At the same time, China’s economic rise means that home, education and childcare costs are skyrocketing, making social mobility and the ability to provide a good education for children more difficult. In 2020, the cost of raising a child in China reached $309,000, compared to $233,000 in the United States. China’s highly competitive schools and workplaces have triggered movements such as ‘lying down’ and ‘regression’. It symbolizes an increasing rejection of the brutal system by young people, with some young Chinese refusing marriage altogether and vowing to remain single, with the number of new marriages in China last year dropping to It hits a record low of her 7.6 million, contributing to the low birth rate.
“Over the years … some of the financial and social competitive pressures to get ahead have [in] Enough for this generation.” Young China: How a restless generation will change the country and the world, Said luck. A decade ago, he says, the decision to not have children in exchange for a better lifestyle was prejudiced. But now, says Dychtwald, this “all-consuming centrality of having children to complete the family.” [is] “Loosening their grip” on Chinese youth.
population time bomb
Beijing now hopes to avert an ever-changing demographic time bomb that could threaten economic growth and political stability at a crucial time for China’s future. In 2016, the one-child policy was withdrawn. In 2018, a professor at a top Chinese university sparked a wave of criticism online when he proposed taxing “DINK” households. Last year, Beijing introduced her three-child policy and began discouraging abortions. Local governments, meanwhile, offer cash subsidies for couples with multiple children, in addition to perks such as discounts on in vitro fertilization and preferential housing policies.

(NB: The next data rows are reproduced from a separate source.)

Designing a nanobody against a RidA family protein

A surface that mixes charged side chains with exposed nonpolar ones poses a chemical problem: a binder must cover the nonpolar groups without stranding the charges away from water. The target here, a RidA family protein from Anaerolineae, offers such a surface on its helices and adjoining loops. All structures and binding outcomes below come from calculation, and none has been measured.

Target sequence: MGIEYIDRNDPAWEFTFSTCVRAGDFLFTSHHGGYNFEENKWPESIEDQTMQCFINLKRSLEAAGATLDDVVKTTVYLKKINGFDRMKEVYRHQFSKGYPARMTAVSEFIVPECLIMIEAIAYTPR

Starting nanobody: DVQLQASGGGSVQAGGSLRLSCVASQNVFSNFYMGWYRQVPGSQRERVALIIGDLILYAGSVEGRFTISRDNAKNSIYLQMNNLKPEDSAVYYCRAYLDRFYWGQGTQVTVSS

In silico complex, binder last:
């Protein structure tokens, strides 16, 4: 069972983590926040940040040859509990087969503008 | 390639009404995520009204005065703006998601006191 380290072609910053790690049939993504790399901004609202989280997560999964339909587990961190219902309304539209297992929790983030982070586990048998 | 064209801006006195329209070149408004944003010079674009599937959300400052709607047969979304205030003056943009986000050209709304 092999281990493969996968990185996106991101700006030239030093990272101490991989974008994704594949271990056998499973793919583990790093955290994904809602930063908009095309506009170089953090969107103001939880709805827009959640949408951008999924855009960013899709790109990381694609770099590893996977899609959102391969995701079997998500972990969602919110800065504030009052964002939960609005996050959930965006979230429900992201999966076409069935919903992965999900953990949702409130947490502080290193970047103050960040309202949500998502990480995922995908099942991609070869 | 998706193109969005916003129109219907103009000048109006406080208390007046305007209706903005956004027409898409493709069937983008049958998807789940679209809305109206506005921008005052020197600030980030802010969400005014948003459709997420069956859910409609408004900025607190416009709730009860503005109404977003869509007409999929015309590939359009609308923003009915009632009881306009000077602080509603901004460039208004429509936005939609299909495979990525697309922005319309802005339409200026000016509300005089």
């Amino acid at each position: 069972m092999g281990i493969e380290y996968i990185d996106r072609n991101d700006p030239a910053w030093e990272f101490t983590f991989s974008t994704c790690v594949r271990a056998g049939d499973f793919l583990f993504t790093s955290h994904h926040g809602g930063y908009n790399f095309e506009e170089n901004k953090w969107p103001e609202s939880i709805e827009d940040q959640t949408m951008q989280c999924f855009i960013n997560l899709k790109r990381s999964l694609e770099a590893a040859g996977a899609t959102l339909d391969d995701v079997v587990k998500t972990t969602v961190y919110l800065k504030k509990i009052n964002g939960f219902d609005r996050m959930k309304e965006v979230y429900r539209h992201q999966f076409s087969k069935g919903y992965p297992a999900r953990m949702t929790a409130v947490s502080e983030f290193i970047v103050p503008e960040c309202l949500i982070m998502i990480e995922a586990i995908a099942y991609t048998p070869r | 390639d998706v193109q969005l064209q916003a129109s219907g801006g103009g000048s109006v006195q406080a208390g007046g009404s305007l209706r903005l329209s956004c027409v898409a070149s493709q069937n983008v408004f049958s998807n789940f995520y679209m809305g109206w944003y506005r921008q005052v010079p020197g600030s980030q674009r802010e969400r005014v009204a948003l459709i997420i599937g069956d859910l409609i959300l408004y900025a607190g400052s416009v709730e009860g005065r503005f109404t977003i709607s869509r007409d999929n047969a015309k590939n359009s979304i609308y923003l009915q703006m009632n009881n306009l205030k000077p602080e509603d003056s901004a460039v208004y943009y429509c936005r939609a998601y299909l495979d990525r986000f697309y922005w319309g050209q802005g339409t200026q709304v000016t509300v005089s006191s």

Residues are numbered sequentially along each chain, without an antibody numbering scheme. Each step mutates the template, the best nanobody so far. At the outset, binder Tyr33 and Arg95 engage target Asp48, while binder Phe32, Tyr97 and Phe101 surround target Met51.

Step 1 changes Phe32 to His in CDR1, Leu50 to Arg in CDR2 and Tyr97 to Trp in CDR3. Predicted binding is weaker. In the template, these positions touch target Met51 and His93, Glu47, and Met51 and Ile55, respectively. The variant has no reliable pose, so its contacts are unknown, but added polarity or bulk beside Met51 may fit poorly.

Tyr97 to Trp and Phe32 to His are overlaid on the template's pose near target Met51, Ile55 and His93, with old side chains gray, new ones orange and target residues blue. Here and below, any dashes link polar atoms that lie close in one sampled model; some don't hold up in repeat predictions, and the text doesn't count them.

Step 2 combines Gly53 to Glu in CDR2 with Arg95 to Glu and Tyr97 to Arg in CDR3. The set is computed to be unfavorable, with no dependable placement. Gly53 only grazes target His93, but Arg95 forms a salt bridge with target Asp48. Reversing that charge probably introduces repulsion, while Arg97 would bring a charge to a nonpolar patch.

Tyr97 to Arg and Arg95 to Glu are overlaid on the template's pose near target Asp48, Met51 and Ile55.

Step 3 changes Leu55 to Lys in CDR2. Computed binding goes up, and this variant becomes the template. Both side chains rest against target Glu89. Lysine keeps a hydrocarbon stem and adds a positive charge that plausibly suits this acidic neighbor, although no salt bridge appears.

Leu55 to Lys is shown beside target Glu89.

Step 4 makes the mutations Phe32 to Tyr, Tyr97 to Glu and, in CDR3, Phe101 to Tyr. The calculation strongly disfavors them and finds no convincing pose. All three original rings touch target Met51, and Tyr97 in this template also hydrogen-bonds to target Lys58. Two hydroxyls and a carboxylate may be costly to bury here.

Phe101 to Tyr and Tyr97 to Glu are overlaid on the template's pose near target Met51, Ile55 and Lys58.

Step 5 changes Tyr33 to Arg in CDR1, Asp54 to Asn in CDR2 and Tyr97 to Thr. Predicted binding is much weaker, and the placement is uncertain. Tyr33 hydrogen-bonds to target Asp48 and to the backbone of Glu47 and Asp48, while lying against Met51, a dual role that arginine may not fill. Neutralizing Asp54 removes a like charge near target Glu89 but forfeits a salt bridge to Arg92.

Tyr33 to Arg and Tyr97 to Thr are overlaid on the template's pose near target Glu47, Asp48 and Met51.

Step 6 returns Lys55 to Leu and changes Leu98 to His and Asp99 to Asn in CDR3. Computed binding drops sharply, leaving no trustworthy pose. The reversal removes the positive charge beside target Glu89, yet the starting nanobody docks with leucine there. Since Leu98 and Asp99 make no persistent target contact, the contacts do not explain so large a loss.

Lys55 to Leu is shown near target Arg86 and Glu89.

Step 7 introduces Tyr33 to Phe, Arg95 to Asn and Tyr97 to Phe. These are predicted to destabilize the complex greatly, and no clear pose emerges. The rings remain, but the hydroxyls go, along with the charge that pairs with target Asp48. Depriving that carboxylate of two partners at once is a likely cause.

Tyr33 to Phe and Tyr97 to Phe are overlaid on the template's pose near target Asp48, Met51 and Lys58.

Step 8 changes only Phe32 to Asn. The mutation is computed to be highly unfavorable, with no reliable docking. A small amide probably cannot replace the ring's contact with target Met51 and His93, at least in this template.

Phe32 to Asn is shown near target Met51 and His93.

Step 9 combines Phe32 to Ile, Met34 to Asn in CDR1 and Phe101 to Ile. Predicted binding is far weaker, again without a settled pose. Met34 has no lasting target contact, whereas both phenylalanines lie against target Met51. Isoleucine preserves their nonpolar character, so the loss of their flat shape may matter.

On Xiaohongshu, a Chinese internet platform that combines Pinterest and Instagram, users discussed recent government policies, with one individual calling the measures “useless. The reality is so cruel. [with children] You can’t compete for jobs with people who don’t have children. Employers prefer people without children. You lose money, time, and competitiveness when you’re with kids. ”

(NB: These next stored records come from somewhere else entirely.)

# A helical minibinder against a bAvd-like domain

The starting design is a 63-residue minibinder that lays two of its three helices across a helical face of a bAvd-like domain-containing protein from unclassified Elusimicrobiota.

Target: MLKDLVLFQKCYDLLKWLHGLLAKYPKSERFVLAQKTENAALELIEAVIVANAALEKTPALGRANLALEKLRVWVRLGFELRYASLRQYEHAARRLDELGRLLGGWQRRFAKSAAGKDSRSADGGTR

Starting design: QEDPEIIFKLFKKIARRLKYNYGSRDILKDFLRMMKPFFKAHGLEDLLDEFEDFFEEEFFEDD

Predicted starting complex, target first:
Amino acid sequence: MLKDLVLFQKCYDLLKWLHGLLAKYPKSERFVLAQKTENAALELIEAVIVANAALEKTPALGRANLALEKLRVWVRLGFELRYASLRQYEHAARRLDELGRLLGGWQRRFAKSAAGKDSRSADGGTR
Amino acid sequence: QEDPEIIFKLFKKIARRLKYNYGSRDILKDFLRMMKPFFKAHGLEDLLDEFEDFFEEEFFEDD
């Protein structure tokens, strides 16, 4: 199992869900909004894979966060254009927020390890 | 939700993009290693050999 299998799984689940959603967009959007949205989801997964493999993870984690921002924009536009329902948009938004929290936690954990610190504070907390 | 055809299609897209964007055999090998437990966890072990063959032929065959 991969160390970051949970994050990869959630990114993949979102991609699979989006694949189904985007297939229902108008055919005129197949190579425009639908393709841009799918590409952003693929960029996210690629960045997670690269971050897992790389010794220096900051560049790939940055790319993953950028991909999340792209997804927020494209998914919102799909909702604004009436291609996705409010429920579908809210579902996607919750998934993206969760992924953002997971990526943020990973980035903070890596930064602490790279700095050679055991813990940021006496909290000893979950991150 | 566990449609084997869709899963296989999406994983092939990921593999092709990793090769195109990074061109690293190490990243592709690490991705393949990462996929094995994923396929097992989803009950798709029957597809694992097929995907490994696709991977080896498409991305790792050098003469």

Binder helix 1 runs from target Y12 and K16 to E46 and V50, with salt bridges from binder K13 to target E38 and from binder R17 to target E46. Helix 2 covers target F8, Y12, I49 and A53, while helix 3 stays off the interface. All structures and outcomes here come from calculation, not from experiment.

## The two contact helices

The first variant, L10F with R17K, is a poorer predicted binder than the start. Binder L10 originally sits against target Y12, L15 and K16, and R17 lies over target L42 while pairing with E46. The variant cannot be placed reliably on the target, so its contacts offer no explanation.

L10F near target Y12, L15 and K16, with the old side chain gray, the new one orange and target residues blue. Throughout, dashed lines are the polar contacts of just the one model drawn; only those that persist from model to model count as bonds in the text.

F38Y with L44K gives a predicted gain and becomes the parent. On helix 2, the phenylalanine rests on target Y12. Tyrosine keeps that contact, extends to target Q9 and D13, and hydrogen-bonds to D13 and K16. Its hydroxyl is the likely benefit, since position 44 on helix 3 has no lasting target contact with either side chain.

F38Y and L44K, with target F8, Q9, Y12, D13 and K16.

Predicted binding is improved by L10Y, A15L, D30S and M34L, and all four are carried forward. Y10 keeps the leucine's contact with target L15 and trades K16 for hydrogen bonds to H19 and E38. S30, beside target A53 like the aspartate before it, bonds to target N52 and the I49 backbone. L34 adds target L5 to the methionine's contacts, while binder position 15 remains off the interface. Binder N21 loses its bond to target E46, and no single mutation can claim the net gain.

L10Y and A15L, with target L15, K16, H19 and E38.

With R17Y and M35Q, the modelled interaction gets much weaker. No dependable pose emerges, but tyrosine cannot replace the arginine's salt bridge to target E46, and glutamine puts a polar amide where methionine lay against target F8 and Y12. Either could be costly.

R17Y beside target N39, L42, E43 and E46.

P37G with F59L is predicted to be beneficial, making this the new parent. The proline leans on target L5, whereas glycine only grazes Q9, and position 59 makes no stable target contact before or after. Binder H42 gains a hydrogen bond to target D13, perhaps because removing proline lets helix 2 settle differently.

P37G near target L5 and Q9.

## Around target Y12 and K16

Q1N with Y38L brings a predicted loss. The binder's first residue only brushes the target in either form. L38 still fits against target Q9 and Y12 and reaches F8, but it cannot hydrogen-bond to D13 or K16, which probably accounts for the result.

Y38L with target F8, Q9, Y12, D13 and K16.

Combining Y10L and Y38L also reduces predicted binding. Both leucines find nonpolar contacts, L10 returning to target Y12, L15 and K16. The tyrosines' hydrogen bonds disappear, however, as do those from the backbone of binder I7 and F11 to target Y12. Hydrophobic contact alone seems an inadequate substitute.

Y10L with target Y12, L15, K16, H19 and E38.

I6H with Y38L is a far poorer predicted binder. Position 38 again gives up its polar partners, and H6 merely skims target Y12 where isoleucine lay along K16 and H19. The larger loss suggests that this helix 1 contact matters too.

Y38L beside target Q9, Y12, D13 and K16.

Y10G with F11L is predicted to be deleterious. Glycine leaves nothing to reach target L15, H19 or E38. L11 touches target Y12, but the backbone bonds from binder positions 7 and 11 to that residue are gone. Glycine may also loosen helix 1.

Remedy did not help. China’s birth count is set to drop to her record low of less than 10 million this year.
According to the United Nations’ 2022 World Population Prospects, China’s population will start declining a decade ahead of schedule this year. By 2050, China’s working-age population will fall from about 987 million today to 767 million, he wrote in the United Nations World Economic Forum in July. Despite predictions that this will be the “Chinese century,” China’s population projections suggest that influence could shift elsewhere. “
Yeung argues that Beijing’s policies “had little effect” in encouraging young people to have children, in part because social norms took hold after 40 years of the one-child policy. Recent challenges, such as China’s draconian “no-coronavirus” policy that has resulted in severe lockdowns, coupled with China’s economic slowdown and looming property crisis, have further increased people’s uncertainty about the future. says Yeung.
And current government measures won’t be enough to reverse China’s demographic tide. Singapore Institutional Renewal: Realigning Socioeconomic Policies for the 21st Century said an associate professor of public policy at NUS. luck. Such financial incentives are insufficient, he said. This is because Beijing must first correct the deeper social problems that plague China, such as the lack of work-life balance and the high cost of living, especially for childcare and education.
For Liu and many young Chinese like him, having children is “more of a luxury than a necessity,” says Dichtwald. Liu agrees and admits that his dog, Sweet His Potato, is close enough that he wants to have children.